ABOUT THIS TASK:
When a line below contains the word "which", copy that line.

TASK INPUTS:
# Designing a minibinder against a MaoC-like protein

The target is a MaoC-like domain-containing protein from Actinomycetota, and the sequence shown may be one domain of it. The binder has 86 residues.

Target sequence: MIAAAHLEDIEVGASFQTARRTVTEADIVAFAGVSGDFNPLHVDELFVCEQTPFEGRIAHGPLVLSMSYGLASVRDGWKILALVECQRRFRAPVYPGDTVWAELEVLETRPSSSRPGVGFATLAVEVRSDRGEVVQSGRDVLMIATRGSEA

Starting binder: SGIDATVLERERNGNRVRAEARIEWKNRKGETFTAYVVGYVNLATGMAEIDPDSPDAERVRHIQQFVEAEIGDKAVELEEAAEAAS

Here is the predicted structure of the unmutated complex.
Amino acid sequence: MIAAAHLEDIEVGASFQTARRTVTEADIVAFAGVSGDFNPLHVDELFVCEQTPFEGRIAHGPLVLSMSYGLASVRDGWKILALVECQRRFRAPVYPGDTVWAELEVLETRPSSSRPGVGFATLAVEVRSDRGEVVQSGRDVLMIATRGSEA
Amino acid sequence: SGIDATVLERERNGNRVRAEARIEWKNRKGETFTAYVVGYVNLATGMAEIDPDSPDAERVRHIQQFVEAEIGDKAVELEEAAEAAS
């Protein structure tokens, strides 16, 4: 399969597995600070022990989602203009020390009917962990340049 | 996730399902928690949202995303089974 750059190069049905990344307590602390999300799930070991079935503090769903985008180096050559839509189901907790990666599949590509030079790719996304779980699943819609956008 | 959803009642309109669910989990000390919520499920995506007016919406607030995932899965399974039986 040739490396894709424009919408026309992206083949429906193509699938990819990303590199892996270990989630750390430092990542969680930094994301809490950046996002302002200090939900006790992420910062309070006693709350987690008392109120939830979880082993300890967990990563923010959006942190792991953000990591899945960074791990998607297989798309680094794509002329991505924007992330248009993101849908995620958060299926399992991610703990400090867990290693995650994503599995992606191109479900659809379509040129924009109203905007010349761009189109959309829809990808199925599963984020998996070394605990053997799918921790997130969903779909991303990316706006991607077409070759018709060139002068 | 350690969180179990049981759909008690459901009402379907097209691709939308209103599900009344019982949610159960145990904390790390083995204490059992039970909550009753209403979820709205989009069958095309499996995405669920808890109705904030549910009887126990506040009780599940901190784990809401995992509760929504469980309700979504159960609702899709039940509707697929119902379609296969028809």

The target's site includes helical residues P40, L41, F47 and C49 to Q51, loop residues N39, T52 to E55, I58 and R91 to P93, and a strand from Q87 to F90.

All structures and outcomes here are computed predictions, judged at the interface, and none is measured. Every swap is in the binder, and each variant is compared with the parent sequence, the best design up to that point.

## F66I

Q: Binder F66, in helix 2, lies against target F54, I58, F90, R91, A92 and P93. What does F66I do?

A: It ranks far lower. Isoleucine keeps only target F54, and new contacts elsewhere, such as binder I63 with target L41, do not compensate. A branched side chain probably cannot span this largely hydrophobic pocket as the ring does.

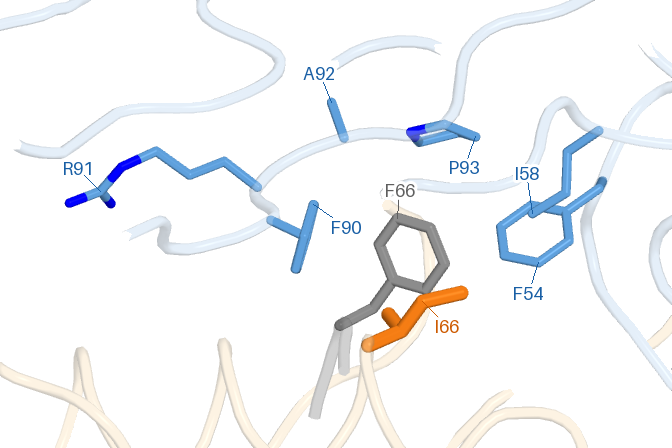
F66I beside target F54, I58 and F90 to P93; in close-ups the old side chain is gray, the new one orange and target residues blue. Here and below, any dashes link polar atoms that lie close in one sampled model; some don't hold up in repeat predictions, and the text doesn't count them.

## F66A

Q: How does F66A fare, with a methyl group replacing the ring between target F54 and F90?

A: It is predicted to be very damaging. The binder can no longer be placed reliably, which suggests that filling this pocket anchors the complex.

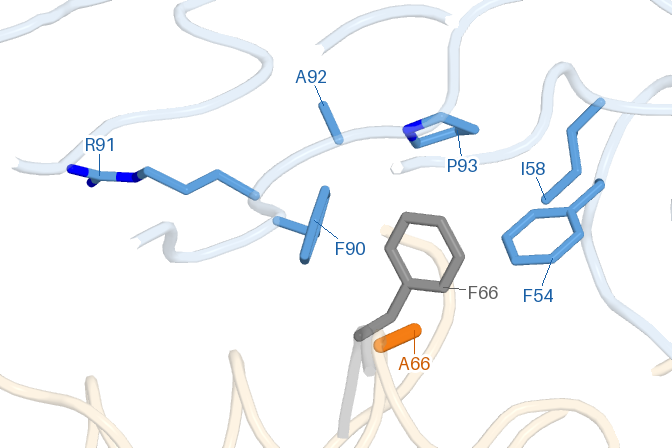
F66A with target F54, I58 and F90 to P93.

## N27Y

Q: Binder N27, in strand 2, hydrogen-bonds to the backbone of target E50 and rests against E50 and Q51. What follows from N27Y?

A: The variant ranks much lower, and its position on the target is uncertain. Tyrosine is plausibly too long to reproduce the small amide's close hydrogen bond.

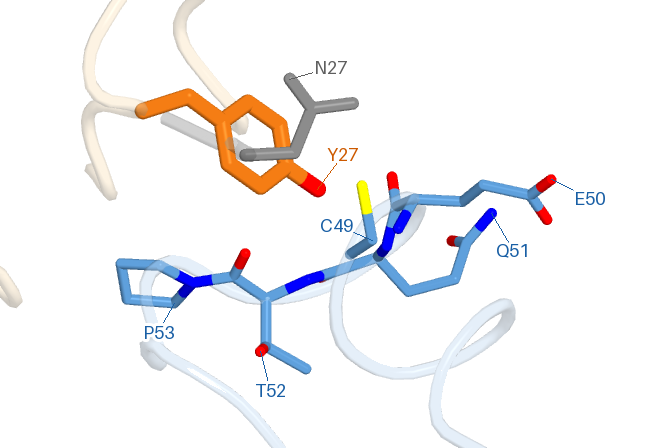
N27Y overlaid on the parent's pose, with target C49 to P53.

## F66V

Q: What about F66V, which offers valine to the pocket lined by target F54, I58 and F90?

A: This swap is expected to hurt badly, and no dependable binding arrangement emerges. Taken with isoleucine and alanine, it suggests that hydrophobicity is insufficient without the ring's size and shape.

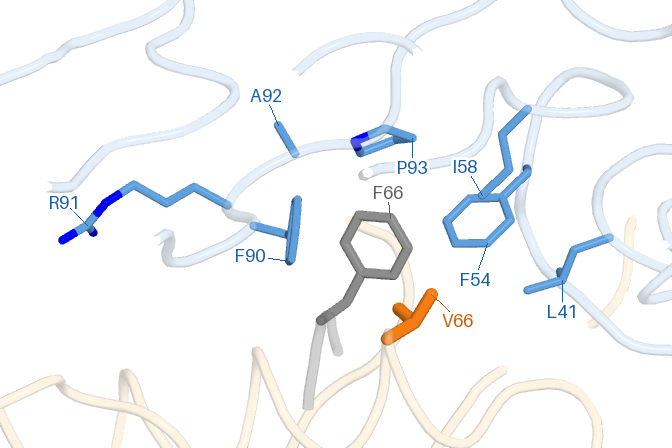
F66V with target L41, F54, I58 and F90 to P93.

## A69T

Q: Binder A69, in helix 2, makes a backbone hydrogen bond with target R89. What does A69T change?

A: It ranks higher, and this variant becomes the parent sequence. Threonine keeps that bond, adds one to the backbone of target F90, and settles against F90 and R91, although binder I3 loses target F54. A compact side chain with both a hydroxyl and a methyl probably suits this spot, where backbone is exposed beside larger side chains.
--
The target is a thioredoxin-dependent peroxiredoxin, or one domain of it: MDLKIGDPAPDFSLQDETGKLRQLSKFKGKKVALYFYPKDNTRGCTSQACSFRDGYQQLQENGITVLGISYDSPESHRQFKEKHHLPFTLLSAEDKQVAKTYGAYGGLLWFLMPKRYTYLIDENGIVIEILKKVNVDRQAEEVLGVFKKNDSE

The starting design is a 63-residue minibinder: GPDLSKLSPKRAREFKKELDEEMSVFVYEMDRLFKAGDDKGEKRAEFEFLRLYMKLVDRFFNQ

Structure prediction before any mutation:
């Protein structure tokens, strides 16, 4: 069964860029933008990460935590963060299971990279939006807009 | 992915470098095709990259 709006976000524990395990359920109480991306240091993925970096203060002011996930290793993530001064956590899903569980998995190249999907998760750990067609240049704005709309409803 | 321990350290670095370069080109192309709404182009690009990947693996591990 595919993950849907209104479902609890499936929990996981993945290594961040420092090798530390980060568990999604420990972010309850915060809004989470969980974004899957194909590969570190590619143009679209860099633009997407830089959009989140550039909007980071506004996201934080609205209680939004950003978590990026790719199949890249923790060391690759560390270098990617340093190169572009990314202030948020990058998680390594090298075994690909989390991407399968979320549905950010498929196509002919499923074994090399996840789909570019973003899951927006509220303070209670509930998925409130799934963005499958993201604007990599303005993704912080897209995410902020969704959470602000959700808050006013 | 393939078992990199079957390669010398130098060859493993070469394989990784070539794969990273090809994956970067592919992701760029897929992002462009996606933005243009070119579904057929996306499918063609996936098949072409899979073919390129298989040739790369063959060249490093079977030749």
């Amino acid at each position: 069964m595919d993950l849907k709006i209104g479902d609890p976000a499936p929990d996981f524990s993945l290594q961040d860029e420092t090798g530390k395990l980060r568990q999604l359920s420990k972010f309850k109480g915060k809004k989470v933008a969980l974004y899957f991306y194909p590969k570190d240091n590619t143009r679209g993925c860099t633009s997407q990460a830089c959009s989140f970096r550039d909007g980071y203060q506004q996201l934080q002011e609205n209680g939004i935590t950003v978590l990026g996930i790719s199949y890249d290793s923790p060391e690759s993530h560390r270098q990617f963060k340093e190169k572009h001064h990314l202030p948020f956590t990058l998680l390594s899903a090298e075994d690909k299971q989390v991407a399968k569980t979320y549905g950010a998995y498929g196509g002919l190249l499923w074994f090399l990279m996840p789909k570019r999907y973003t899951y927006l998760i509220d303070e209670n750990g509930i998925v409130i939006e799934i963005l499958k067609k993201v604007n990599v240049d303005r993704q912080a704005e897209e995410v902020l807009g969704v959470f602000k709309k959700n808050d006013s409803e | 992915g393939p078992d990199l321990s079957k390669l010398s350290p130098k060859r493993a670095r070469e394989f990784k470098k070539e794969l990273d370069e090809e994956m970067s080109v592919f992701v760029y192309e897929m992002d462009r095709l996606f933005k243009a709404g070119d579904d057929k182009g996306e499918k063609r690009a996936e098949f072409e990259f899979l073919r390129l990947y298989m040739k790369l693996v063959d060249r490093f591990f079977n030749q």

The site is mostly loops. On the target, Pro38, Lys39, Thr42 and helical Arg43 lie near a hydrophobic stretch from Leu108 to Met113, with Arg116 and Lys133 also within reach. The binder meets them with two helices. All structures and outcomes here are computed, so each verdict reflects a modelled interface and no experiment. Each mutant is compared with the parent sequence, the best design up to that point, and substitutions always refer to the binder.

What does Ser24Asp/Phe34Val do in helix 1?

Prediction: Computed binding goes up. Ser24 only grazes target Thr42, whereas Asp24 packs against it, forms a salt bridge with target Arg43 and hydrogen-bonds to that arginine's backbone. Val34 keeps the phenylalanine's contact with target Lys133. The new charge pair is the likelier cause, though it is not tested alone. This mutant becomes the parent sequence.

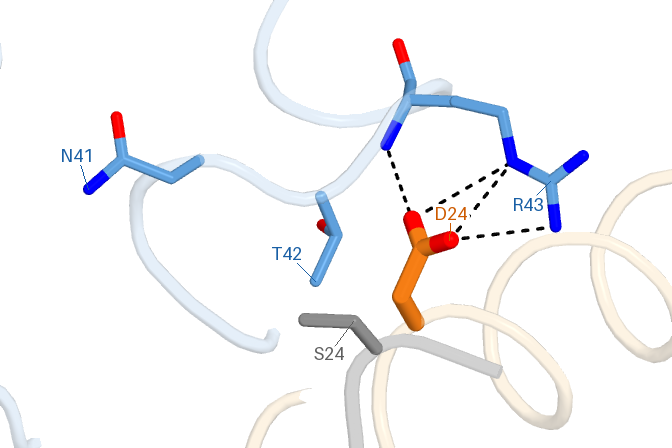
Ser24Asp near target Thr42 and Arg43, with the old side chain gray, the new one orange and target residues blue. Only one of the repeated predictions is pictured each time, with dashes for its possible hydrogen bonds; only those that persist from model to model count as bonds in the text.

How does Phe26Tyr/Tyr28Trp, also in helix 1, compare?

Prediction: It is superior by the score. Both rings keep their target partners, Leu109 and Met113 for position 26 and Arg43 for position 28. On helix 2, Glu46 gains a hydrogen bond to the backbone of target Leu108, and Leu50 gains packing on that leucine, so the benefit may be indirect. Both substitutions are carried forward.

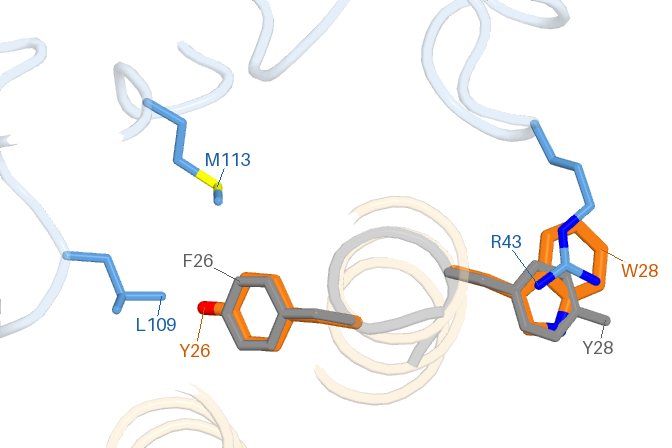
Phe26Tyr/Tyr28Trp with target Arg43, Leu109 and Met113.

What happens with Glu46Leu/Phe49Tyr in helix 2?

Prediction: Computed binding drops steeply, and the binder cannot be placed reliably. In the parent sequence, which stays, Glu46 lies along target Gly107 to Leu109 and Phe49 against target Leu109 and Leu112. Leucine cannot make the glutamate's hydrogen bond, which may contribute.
---
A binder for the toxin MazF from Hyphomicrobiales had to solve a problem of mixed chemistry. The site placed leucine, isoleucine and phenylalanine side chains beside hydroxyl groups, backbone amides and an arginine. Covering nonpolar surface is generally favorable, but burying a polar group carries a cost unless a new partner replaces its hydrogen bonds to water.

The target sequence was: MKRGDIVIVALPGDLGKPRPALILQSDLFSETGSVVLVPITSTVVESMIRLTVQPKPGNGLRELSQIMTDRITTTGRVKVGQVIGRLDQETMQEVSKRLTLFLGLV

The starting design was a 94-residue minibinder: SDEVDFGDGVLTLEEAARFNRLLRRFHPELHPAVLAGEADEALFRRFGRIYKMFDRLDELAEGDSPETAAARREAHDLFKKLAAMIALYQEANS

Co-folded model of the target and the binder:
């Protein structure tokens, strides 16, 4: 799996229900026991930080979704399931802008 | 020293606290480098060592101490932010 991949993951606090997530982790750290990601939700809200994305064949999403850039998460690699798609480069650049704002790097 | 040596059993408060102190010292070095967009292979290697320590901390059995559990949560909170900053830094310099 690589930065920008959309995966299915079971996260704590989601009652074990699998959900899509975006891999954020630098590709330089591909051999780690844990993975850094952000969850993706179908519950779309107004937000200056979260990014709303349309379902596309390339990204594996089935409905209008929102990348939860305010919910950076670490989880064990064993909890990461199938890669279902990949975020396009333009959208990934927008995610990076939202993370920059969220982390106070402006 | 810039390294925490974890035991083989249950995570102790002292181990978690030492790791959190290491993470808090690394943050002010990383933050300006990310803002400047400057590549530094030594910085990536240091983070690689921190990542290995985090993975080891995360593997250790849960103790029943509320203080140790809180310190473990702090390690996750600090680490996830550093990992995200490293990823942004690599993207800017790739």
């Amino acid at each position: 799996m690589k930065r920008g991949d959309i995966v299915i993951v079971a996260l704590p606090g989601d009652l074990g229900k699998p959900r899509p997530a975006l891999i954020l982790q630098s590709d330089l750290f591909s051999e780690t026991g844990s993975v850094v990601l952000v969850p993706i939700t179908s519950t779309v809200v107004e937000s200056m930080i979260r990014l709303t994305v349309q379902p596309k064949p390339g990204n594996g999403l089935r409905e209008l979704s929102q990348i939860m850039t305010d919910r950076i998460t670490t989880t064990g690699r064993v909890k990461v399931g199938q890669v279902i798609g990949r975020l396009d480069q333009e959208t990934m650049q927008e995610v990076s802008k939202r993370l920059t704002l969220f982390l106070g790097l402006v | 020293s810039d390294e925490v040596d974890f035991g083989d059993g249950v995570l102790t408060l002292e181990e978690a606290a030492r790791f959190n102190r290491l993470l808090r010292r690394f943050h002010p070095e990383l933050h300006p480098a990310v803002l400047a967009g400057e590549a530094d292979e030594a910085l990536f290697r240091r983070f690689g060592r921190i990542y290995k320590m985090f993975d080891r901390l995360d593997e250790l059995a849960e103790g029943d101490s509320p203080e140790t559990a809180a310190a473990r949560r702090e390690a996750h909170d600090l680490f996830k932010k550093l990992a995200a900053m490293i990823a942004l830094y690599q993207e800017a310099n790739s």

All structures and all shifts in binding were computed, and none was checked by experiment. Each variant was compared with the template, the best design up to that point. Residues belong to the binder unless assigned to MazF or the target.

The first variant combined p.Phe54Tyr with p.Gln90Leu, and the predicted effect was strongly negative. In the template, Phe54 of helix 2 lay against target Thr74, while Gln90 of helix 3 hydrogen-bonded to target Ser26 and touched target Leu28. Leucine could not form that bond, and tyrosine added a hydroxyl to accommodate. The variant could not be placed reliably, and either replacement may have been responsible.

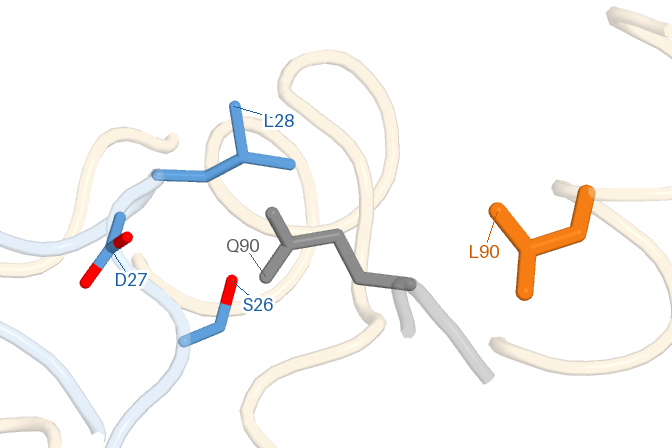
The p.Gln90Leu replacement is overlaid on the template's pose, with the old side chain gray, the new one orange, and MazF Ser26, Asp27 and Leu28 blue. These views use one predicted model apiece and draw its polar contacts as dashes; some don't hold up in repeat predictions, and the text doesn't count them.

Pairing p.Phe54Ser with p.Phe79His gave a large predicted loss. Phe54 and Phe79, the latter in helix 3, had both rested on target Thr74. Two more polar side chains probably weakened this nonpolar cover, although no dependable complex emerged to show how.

SOLUTION TO THE PROBLEM:
A: It is predicted to be very damaging. The binder can no longer be placed reliably, which suggests that filling this pocket anchors the complex.
Q: What about F66V, which offers valine to the pocket lined by target F54, I58 and F90?
Prediction: Computed binding drops steeply, and the binder cannot be placed reliably. In the parent sequence, which stays, Glu46 lies along target Gly107 to Leu109 and Phe49 against target Leu109 and Leu112. Leucine cannot make the glutamate's hydrogen bond, which may contribute.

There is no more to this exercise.